慕瑶没有好气,“你还说?还不是你多事。你明知那人心怀鬼胎,为何还要接受他的邀请?”
诗怡一连淡定,“姐,这个世界妖魔鬼怪那么多,魑魅魍魉也不少,难道我们都要躲着吗?既然讨厌的人和事都无法避免,那就随心而为好了。”
慕瑶瞪了诗怡一眼,“我躲着并非是我害怕,而是讨厌那个好色之徒,多一事不如少一事。”
诗怡坏笑着,“你讨厌刘裕,那你讨厌姐夫吗?”
慕瑶的心一颤,口是心非道:“也讨厌,更讨厌。”
诗怡玩味笑着,“但是此讨厌非彼讨厌吧?肯定不是一种讨厌,对吧?”
慕瑶明白妹妹的意思,故意岔开话题,“还有,你不要总叫他…姐夫?这要是被他听到,准又得意了。”慕瑶说话时,自己都有点心虚。
“好好好,不叫姐夫就不叫。”
慕瑶抿着嘴,脸上浮出一抹羞涩。
诗怡假装叹气,“叶阳晨还真是惨啊,今天晚上花了这么多心思,结果心上人还不领情。”
慕瑶揉搓着绢帕,“你怎么知道是他弄的?说不定是别人弄的。”
“晨瑶两个字出现那么多次,还能有谁啊?”
“你不许跟人乱说啊,尤其是爹娘。”
诗怡话锋一转,“姐,说真的,今天你是不是开心死了?”
“哎呀,你这丫头烦死了,今天怎么话这么多啊?”
诗怡自言自语,“虽然阳晨哥平时吊儿郎当的,但今晚这事办得还行,一看就是花了心思的。”
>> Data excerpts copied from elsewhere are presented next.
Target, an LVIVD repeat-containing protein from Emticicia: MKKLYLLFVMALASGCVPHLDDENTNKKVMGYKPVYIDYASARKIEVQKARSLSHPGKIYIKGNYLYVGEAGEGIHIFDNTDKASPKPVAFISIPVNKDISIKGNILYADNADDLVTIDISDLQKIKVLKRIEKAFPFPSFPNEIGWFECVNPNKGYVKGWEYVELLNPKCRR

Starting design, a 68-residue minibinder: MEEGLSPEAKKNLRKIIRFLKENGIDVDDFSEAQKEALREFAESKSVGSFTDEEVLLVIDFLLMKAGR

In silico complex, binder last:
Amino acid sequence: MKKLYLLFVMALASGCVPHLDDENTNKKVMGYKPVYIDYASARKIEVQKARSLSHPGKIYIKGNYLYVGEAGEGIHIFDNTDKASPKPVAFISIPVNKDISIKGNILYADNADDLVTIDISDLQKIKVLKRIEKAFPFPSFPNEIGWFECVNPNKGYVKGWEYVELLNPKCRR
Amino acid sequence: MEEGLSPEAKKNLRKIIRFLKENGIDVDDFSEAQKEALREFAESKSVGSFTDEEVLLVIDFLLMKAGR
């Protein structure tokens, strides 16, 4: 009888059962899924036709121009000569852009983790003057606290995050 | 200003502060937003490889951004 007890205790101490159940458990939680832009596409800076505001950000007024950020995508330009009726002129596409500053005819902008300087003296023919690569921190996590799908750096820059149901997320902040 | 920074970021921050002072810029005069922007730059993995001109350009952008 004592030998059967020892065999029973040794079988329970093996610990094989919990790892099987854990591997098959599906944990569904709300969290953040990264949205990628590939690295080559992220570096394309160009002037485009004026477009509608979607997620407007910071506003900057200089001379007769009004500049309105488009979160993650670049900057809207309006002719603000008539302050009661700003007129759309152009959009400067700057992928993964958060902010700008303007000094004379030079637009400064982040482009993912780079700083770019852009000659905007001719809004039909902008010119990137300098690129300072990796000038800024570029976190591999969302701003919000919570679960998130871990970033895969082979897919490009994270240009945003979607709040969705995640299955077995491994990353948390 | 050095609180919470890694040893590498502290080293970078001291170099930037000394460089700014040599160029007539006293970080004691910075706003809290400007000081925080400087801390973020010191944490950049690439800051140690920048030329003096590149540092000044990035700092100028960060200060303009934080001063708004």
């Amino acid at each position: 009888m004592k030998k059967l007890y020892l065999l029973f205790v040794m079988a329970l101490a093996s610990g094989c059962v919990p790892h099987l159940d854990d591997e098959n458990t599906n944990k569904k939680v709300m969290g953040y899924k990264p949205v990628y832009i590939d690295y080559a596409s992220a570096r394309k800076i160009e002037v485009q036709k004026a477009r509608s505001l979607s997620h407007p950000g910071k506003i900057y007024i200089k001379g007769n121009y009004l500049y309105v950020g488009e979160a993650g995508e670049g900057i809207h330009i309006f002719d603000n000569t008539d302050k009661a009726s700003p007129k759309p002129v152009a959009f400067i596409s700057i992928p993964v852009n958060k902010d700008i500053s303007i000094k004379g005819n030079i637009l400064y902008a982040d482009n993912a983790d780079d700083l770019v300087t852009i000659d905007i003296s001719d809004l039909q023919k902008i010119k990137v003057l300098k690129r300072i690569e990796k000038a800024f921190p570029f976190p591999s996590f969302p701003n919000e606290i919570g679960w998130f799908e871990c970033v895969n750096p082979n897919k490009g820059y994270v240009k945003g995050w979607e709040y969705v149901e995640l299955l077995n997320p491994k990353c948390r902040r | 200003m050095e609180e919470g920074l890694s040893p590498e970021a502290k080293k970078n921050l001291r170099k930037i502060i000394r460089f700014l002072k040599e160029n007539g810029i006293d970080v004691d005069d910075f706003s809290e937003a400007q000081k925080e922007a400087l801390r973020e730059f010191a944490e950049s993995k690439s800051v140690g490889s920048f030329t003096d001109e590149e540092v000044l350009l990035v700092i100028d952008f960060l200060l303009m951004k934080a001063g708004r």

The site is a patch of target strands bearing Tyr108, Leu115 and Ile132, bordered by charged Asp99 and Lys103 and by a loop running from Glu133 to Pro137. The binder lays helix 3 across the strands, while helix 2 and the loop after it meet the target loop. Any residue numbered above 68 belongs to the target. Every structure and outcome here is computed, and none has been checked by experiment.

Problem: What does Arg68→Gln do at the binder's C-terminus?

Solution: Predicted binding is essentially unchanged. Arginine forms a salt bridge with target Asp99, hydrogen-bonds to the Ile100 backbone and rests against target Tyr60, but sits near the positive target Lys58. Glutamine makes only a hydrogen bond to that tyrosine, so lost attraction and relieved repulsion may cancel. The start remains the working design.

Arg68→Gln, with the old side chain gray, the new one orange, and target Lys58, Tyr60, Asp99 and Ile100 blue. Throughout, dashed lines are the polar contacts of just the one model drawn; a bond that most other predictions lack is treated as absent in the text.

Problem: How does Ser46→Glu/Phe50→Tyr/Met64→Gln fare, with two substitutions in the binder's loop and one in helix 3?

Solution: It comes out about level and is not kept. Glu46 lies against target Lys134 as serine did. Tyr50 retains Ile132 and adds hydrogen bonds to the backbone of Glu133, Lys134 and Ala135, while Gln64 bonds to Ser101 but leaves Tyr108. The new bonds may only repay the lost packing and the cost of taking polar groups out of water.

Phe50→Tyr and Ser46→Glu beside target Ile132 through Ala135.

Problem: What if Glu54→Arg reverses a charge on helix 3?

世上没有哪个女孩不喜欢浪漫,更不会有哪个女孩不希望浪漫的事发生在自己身上,即使慕瑶那种虚荣心不强的女孩,也因此事是自己心上人所为而感动至极,甚至几度流下幸福的泪。
确实如妹妹所说,慕瑶感动于叶阳晨此次对自己是用了心思的,万两黄金容易得,知心一个也难求,这个道理她不会不懂。虽然今夜之前,慕瑶确实对叶阳晨的不告而别有些气恼,可是那些与心中的爱相比便不值一提了。
回了家后,按说已经有点晚了,可慕瑶盥洗后却怎么都睡不着。她在等着叶阳晨,她以为是叶阳晨来了西关道放焰火,那么叶阳晨今夜定会来找自己。慕瑶期待着,她甚至在想一会儿见到叶阳晨后,她该不该轻易“原谅”他,还是再气气他。
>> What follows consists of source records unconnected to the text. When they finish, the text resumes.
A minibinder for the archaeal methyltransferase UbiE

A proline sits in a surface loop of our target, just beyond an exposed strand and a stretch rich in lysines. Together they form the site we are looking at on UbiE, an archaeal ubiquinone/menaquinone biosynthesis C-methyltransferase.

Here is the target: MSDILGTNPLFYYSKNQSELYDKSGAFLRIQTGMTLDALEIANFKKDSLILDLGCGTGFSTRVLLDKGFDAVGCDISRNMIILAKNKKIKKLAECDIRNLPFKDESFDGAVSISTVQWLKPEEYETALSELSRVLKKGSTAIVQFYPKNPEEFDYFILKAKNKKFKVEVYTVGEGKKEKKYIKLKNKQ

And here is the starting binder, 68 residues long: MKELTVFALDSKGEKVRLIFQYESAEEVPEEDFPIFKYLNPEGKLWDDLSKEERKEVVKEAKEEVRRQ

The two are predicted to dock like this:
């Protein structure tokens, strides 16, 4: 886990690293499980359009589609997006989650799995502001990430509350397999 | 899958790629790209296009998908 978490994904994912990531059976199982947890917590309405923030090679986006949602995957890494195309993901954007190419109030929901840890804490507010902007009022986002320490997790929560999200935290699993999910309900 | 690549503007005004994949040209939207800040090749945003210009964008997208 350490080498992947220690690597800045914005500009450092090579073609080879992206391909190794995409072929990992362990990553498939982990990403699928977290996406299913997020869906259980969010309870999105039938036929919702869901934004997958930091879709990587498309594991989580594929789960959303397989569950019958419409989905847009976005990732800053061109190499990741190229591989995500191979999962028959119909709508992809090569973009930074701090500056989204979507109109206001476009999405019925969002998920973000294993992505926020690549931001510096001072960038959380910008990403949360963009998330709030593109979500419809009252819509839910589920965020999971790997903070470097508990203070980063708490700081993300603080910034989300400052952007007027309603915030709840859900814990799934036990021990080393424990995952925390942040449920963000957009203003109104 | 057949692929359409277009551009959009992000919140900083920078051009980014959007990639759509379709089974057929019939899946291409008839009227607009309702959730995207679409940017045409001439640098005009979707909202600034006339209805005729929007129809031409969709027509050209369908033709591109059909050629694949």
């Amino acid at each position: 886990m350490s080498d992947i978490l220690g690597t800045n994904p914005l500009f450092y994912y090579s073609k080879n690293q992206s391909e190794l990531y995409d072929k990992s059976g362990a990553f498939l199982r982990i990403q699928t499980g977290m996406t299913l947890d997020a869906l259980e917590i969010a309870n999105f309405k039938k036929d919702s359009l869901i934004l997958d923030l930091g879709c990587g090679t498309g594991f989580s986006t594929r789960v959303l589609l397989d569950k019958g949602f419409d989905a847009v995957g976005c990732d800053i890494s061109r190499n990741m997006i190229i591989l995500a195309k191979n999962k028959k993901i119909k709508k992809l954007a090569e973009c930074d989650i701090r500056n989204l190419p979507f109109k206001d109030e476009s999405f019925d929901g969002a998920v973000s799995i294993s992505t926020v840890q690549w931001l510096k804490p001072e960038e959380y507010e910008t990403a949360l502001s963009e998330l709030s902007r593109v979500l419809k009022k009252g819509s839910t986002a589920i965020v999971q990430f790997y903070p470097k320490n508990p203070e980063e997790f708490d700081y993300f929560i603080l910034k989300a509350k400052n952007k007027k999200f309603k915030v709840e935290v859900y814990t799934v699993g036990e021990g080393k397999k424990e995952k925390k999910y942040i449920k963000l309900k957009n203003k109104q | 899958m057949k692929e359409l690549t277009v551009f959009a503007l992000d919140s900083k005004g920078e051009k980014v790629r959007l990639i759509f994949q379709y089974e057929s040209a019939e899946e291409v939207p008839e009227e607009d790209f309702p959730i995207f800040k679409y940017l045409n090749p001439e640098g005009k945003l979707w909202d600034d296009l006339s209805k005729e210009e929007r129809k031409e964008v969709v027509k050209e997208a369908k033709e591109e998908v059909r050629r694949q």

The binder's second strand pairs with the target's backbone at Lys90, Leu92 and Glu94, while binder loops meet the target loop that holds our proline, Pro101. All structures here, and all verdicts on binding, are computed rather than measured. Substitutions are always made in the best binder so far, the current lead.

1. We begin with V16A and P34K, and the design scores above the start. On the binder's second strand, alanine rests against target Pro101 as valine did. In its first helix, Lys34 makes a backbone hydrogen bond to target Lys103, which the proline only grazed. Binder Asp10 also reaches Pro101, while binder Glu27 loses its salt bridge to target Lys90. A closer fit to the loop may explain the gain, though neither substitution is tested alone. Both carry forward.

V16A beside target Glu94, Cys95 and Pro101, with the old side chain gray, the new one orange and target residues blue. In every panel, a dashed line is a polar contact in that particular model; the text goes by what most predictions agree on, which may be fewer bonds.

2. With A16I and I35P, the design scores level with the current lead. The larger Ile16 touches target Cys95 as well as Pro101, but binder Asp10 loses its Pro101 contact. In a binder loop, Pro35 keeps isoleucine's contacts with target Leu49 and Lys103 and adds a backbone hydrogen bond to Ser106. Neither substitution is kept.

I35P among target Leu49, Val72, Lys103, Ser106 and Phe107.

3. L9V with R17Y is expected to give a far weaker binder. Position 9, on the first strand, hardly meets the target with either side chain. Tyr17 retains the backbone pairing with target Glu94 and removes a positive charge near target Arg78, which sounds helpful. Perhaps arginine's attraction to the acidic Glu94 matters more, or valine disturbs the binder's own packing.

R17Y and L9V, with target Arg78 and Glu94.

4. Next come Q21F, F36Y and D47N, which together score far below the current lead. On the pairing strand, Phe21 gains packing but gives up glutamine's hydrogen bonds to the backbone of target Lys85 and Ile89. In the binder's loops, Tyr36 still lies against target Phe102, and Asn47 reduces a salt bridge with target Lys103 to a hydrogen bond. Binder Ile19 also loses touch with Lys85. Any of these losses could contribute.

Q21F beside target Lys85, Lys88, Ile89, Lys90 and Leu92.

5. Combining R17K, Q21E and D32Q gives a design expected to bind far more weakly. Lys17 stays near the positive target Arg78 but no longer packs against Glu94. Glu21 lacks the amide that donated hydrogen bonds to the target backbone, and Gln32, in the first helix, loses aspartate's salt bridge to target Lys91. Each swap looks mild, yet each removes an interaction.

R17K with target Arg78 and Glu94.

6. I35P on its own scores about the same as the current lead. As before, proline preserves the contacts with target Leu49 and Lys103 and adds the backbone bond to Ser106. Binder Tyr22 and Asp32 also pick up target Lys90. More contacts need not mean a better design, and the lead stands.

可一直等到了天亮,门闩始终没有任何响动,慕瑶失落极了,她猜要么叶阳晨放了焰火后就离开了,要么是别人代替他来的。即使这样,过了今夜后,慕瑶也不怎么生叶阳晨的气了,随之而来的是心里更思念叶阳晨了。慕瑶说不出心里的感觉,但其实那就是一种幸福。
如果不是第二天败兴的事发生,那么想必这种幸福的感觉还会持续更久。
刘裕自从昨晚见了慕瑶后,就害了“相思病”,所以早上一醒来,他就准备聘礼,亲自来了林府提亲。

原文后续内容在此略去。